The authors elaborated that an ingredient in numerous over-the-counter (OTC) cough/cold medications, guaifenesin has a secondary indication for use in stable chronic bronchitis. Clinical pharmacology and patient studies support the clinical utility of guaifenesin in respiratory conditions where mucus hypersecretion is prevalent – acute upper respiratory tract infections (URTIs), stable chronic bronchitis and possibly rhinosinusitis.

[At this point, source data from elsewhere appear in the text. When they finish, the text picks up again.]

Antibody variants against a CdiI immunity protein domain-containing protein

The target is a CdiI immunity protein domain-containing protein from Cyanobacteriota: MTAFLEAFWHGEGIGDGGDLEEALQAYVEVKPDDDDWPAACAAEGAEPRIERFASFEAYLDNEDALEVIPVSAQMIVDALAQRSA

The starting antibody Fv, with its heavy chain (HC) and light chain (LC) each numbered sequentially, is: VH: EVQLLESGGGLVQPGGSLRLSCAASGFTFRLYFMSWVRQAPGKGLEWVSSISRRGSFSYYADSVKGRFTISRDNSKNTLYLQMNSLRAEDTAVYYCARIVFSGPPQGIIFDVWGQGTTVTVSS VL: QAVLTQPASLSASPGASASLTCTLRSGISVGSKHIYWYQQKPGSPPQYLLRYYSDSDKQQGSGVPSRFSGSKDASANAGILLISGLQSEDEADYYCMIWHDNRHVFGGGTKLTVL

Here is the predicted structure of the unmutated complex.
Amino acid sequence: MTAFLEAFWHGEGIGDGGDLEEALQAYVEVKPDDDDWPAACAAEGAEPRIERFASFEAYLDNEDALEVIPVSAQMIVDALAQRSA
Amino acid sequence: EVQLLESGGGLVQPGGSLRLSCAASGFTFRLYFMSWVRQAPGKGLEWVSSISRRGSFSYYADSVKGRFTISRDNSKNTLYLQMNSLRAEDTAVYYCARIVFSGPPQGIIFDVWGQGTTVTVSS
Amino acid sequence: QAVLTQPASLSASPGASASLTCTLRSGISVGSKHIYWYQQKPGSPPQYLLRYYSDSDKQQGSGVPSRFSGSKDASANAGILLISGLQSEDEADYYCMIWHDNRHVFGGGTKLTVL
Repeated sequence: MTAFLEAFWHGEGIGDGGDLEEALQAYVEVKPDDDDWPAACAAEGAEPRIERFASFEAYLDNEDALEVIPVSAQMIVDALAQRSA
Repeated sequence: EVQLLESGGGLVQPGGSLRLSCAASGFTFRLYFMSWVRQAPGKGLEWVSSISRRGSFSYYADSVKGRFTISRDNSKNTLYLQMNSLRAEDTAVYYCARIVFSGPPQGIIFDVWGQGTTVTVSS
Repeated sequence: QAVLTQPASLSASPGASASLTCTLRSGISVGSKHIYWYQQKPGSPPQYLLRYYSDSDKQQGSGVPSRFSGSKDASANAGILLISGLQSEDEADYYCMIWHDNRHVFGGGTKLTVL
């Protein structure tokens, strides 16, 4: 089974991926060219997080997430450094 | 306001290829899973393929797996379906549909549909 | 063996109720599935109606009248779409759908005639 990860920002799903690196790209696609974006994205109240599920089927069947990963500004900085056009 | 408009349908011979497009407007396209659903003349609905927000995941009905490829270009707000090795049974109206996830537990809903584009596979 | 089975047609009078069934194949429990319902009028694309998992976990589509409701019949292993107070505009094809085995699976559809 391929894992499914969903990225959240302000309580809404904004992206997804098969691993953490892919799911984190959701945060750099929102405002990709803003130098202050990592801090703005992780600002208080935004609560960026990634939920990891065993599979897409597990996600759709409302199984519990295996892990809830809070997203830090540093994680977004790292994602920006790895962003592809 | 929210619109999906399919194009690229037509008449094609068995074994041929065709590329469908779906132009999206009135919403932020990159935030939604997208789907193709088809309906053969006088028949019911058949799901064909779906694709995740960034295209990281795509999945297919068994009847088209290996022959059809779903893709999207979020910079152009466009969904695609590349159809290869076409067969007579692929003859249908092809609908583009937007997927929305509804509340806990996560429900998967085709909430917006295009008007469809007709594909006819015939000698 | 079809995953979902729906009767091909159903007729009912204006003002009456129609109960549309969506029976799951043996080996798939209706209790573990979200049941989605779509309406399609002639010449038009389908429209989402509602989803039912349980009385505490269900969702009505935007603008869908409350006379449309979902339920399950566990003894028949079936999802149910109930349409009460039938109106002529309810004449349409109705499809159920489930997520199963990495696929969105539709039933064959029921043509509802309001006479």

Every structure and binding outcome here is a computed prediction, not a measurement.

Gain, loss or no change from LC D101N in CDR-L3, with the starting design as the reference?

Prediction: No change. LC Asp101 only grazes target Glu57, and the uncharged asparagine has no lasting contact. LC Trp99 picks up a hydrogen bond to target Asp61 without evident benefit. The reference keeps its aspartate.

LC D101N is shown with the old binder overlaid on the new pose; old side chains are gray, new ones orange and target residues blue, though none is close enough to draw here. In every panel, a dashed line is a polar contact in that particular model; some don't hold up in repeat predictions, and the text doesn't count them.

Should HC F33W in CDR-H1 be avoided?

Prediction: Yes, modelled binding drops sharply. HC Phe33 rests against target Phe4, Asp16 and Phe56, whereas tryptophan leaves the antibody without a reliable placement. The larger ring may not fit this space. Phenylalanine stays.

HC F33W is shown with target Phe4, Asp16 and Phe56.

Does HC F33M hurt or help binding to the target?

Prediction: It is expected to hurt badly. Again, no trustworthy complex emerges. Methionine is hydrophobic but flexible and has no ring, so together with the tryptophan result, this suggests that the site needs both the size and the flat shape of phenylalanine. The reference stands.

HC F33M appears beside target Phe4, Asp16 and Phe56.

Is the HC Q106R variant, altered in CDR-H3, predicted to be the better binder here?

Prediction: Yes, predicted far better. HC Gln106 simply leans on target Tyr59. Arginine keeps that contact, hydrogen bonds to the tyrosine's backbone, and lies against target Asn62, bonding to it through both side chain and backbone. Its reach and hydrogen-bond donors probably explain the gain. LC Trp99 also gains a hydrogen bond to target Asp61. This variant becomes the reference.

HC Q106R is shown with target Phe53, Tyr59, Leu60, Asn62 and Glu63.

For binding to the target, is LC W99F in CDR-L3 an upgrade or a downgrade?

Guaifenesin has a well-established and favorable safety and tolerability profile in adult and pediatric populations. Its dosing range (200-400 mg 4-hourly, up to 6 times daily) allows flexible dose titration to allow an increase of plasma concentrations. Multiple daily doses are needed to maintain 24-hour therapeutic effect with immediate-release formulations. In addition, extended-release guaifenesin tablet formulations are available, providing convenience with 12-hourly dosing and portability compared to liquids.
Guaifenesin is considered as a safe and effective expectorant for the treatment of mucus-related symptoms in acute URTIs and stable chronic bronchitis. Its clinical efficacy has been demonstrated most widely in chronic respiratory conditions, where excess mucus production and cough are more stable symptoms.
Furthermore, progress is being made to establish clinical models and measures that are more appropriate for studying symptomatic relief with guaifenesin in acute respiratory infections. This will help generate the up-to-date and high-quality data needed to optimize guaifenesins effectiveness in established uses, and in new respiratory indications associated with mucus hypersecretion.